### Task brief
Print exactly the lines below between the line holding "## 5. R108Y/F109L" and the line holding "L109 keeps the", inclusive, and nothing more.

[[ Task data, beginning ]]

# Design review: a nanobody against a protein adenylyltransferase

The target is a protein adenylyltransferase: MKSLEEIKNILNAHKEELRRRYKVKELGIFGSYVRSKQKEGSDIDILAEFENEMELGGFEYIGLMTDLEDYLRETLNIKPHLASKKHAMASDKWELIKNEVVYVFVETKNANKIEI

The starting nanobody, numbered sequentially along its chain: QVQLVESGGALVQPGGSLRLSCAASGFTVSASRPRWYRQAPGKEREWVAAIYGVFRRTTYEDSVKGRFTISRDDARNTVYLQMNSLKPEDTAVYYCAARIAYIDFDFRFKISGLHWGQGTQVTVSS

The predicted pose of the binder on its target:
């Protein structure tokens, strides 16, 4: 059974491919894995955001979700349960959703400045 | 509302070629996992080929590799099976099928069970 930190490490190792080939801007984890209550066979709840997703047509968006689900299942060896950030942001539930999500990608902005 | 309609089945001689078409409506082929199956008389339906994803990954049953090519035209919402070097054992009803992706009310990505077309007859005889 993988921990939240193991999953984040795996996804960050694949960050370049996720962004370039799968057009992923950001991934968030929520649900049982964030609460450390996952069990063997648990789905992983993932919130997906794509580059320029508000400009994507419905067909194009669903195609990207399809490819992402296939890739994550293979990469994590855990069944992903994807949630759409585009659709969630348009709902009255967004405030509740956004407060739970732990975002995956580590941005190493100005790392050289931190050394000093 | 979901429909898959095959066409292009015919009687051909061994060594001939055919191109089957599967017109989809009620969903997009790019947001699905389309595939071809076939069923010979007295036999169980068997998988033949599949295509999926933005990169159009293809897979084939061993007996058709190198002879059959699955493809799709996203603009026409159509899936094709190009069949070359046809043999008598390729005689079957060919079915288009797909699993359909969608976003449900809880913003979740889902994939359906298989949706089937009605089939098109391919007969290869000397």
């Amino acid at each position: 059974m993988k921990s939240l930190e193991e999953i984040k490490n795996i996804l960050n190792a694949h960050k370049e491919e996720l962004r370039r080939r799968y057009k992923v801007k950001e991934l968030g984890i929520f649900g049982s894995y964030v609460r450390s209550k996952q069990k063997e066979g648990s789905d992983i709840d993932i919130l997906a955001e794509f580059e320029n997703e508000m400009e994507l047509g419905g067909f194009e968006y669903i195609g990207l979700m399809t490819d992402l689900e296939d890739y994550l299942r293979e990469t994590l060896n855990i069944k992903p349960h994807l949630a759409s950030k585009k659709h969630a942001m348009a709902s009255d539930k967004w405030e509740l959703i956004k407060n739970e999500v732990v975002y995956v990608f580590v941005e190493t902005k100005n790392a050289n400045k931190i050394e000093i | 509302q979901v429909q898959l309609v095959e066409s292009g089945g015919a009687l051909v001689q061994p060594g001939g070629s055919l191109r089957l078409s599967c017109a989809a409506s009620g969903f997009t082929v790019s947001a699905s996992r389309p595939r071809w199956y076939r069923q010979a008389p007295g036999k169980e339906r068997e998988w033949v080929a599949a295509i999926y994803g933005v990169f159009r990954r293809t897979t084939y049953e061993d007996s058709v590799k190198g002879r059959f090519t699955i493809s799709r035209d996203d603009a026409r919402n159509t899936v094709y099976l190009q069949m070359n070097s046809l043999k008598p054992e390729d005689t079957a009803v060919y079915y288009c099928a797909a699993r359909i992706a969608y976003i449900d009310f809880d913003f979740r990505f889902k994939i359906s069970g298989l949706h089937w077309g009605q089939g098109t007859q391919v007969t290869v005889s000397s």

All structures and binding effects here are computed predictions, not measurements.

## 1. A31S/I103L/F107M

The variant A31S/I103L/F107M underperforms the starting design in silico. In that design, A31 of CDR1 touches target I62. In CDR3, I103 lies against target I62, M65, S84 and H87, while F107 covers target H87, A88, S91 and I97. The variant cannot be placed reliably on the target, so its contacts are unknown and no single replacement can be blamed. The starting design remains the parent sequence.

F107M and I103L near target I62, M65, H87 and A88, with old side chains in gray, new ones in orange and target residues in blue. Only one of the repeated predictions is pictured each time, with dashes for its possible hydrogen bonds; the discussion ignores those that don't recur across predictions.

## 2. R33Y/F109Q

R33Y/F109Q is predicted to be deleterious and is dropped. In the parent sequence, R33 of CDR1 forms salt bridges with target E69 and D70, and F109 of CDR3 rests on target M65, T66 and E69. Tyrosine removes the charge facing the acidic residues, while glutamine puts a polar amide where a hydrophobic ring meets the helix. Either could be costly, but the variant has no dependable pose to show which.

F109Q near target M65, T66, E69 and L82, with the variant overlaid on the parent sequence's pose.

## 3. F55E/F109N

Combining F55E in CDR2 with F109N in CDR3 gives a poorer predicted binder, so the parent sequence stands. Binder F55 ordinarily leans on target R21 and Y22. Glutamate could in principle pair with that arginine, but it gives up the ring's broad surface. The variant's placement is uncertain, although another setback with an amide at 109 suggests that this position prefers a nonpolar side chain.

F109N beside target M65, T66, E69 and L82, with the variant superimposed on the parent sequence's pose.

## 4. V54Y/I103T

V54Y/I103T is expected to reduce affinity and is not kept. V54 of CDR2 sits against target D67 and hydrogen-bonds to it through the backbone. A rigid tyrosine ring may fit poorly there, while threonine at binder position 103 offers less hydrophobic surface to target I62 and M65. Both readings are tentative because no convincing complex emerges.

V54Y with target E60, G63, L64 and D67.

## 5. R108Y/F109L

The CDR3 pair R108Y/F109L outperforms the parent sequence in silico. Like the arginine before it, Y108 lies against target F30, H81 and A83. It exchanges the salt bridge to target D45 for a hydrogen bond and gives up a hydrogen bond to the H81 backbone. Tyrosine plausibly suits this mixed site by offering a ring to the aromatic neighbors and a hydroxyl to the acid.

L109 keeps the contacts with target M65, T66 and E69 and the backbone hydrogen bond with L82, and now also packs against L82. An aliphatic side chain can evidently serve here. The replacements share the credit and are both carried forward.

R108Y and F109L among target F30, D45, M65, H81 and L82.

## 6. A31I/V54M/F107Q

[[ Task data, end ]]
[[ Task data, beginning ]]

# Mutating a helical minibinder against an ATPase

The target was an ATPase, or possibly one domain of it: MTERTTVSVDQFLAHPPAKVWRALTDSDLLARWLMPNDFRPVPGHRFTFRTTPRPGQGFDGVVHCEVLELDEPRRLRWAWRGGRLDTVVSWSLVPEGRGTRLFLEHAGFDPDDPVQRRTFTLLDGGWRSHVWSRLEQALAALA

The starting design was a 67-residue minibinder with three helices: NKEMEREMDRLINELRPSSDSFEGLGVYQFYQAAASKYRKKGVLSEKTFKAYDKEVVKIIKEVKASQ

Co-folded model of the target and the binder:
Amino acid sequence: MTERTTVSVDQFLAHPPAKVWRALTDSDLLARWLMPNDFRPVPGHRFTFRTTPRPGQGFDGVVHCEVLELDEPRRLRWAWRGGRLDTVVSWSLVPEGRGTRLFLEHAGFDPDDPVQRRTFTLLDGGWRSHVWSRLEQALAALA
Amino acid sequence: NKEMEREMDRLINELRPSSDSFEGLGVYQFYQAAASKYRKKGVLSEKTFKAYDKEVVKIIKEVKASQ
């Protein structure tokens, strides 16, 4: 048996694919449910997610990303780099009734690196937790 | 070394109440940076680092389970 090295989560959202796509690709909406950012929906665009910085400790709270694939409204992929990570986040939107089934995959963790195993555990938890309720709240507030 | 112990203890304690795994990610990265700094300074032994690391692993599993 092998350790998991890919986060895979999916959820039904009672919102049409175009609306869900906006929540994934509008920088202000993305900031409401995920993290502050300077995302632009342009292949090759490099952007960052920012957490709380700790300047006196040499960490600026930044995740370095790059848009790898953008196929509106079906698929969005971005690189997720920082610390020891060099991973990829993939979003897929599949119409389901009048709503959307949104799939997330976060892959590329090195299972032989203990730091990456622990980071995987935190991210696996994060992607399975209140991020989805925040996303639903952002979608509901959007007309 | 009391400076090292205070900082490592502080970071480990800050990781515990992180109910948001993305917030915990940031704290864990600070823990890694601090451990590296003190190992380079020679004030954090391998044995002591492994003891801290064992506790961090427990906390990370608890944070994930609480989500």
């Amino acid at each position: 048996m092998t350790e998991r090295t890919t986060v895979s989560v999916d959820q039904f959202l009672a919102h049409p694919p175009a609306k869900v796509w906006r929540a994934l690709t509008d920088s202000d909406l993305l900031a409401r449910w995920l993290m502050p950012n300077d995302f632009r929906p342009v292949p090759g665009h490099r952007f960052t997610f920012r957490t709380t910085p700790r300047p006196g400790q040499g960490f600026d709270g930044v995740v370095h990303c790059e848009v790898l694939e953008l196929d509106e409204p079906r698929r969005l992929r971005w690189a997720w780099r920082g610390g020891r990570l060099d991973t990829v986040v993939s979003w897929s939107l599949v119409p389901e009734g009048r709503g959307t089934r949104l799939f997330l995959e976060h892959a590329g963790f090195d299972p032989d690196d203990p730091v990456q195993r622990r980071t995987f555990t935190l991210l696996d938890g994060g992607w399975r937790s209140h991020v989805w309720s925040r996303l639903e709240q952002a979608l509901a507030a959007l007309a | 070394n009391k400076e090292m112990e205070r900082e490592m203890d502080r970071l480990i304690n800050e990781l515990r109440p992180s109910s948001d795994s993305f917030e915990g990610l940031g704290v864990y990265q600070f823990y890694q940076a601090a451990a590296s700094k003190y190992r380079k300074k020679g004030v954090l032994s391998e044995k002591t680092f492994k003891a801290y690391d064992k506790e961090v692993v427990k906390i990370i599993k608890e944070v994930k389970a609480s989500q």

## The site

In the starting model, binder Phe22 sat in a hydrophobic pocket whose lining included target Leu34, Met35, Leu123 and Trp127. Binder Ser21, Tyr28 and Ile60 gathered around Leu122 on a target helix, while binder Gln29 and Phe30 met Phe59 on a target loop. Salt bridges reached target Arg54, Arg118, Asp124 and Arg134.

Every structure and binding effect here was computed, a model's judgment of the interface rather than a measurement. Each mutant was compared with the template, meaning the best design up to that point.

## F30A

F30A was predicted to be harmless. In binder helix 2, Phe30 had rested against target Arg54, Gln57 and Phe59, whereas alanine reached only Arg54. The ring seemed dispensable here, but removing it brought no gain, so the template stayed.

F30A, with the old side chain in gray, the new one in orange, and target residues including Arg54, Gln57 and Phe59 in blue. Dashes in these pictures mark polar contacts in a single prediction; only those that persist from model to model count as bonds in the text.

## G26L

[[ Task data, end ]]
[[ Task data, beginning ]]

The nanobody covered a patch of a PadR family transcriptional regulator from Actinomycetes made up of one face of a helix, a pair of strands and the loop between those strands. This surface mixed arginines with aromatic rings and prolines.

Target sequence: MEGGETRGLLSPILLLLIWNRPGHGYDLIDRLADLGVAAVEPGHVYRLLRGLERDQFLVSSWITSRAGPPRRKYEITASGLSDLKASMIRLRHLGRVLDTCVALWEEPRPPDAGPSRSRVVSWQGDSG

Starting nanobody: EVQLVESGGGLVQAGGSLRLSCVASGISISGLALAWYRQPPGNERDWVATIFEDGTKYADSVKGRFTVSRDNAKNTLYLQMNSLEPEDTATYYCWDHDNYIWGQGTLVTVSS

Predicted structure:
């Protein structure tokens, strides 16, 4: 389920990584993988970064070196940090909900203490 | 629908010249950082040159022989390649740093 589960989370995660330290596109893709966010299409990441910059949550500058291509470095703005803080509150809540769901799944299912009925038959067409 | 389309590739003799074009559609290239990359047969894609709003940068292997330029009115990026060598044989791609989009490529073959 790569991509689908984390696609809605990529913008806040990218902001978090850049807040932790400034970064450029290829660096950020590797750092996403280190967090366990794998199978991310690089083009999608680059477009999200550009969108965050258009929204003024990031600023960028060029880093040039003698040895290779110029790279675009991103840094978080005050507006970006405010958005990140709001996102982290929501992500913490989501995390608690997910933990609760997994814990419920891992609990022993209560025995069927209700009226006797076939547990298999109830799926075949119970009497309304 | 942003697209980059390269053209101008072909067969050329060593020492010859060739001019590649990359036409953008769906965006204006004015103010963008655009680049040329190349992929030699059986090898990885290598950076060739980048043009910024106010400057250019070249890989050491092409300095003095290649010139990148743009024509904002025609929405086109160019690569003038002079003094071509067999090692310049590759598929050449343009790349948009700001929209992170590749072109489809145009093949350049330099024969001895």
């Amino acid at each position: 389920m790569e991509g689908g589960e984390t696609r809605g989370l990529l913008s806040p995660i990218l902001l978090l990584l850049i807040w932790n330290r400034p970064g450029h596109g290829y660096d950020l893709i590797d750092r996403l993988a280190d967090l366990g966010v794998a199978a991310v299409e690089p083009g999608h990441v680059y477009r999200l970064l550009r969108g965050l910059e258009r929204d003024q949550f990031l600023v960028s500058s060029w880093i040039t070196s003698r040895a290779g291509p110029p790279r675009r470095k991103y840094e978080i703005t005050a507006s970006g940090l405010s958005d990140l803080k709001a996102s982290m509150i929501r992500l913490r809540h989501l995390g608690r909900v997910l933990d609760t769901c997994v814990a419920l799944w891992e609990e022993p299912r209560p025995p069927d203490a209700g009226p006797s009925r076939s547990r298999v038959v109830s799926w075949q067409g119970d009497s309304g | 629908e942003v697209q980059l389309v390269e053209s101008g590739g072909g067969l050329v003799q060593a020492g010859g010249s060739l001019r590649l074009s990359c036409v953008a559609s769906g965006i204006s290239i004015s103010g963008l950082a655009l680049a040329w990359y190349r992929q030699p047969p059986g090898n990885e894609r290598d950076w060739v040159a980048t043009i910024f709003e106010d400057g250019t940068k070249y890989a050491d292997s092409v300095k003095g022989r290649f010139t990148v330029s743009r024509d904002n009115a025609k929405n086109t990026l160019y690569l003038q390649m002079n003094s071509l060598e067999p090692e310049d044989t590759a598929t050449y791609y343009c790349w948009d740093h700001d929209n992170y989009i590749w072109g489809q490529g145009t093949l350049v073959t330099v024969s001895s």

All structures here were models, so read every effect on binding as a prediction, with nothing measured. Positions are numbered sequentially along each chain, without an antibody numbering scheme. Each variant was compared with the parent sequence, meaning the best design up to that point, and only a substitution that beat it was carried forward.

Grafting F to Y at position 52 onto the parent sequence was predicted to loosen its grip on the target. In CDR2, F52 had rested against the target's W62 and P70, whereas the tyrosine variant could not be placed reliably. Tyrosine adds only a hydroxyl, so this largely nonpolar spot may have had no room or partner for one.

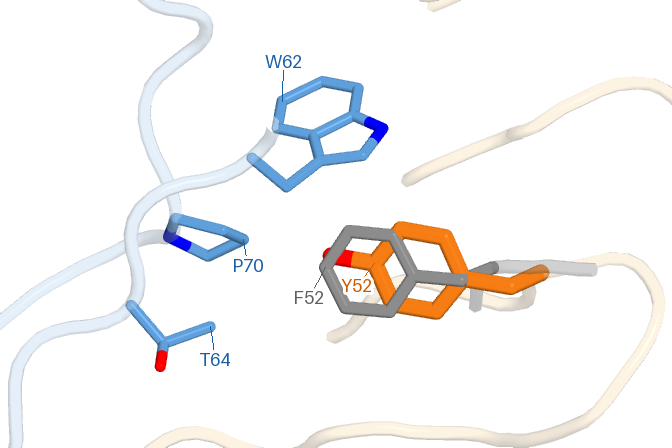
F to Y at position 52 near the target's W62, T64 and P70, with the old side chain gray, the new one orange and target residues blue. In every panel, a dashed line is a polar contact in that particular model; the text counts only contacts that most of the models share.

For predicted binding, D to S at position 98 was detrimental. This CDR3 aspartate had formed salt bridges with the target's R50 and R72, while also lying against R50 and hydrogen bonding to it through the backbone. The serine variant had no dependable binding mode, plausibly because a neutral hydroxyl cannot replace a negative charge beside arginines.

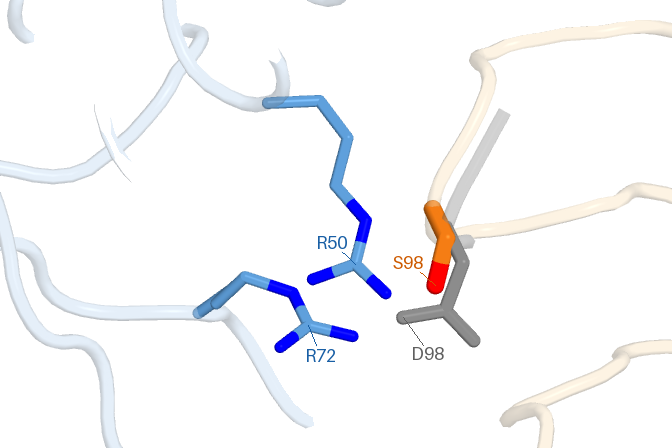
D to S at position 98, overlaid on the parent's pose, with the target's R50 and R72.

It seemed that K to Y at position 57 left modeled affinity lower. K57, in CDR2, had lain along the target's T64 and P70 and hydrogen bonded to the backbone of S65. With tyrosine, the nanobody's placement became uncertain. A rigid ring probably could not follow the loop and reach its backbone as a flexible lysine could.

[[ Task data, end ]]

### Task output
## 5. R108Y/F109L

The CDR3 pair R108Y/F109L outperforms the parent sequence in silico. Like the arginine before it, Y108 lies against target F30, H81 and A83. It exchanges the salt bridge to target D45 for a hydrogen bond and gives up a hydrogen bond to the H81 backbone. Tyrosine plausibly suits this mixed site by offering a ring to the aromatic neighbors and a hydroxyl to the acid.

L109 keeps the contacts with target M65, T66 and E69 and the backbone hydrogen bond with L82, and now also packs against L82. An aliphatic side chain can evidently serve here. The replacements share the credit and are both carried forward.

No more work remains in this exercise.